Rayner’s House Improvements Don’t Add Up mdi-fullscreen

The Times reports that Rayner will argue that renovations offset her capital gains tax liability on her right-to-buy council tax house’s profitable sale. This is a precautionary fallback line of argument that is a tacit admission that her original story for the last two months that it was her principal primary residence was – as commonsense and all the evidence from neighbours suggests – just not true.

Now planning application details have been unearthed which specify that those improvements include a “new opening to enlarge [the] kitchen” as well as a “new replacement door and window” and the installation of a gas fire. From the photos you can see that the back area with the lower ceiling was opened up.
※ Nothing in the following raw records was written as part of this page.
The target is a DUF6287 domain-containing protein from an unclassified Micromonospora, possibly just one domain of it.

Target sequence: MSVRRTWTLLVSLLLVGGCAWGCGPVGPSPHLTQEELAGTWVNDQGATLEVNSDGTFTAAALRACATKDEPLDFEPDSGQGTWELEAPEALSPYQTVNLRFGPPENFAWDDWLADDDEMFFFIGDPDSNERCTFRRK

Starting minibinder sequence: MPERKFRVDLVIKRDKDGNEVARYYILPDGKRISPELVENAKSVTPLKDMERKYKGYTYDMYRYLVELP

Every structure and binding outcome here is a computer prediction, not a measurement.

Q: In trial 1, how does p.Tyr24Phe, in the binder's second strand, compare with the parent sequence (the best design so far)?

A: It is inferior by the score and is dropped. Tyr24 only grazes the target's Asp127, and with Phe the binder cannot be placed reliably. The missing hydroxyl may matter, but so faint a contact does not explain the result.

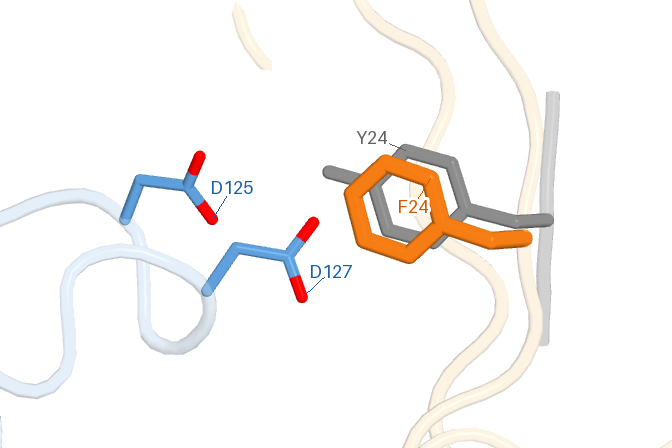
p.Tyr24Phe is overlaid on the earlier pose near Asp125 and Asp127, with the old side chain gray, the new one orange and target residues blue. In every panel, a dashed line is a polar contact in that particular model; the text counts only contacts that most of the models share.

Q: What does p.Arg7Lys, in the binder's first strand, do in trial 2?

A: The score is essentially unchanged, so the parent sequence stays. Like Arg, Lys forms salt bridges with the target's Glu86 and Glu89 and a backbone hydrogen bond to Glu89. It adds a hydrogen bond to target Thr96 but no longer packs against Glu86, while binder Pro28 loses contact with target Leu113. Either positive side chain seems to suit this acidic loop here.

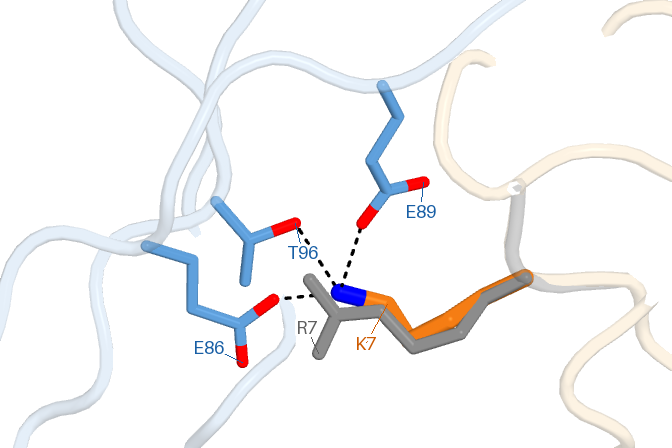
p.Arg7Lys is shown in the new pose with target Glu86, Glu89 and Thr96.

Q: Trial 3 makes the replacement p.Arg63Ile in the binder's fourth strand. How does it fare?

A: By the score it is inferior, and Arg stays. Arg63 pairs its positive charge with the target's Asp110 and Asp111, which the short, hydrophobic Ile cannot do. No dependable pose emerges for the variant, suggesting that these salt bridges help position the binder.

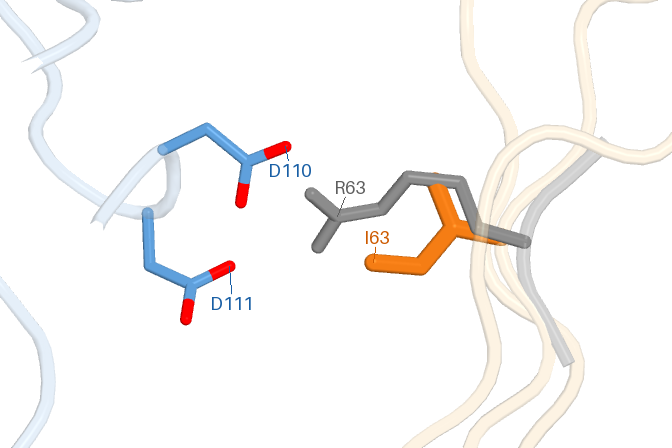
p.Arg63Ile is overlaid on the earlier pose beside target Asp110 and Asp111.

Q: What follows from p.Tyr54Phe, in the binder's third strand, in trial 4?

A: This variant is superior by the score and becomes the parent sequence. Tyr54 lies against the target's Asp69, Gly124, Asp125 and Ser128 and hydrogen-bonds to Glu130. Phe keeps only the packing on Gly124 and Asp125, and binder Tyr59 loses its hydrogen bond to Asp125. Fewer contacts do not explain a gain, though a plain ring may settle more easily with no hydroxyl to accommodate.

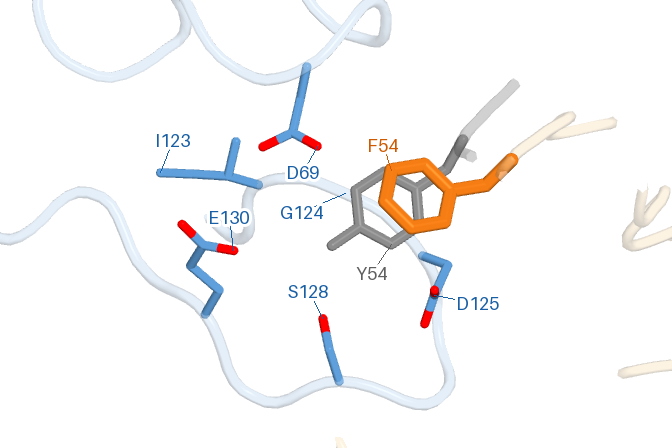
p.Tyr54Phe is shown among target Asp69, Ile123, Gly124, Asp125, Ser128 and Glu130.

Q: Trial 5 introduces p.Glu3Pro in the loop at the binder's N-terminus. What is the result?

Guido got in touch with a couple of builders to ask about the work, which involves knocking through a wall to a storage room and extending the kitchen into the space, and was quoted, using 2008 values, £8,000 for the work. On top of that, flueless gas fire plus installation will set you back in the region of £600. That’s not the £23,000 that tax sleuth (and Labour activist) Dan Neidle estimates would be needed to have been spent to offset capital gains tax.

Still, Rayner claimed in 2012 when working for Unison full time to be be making20 grand a year” and £10,000 is a hefty amount to put into renovations. A two-bed house on Vicarage Road costs £1,100 to rent today. If her brother was living there, as neighbours claim, he might have paid Rayner rent to make the work worthwhile. Did Rayner declare any rent paid to her as a landlady?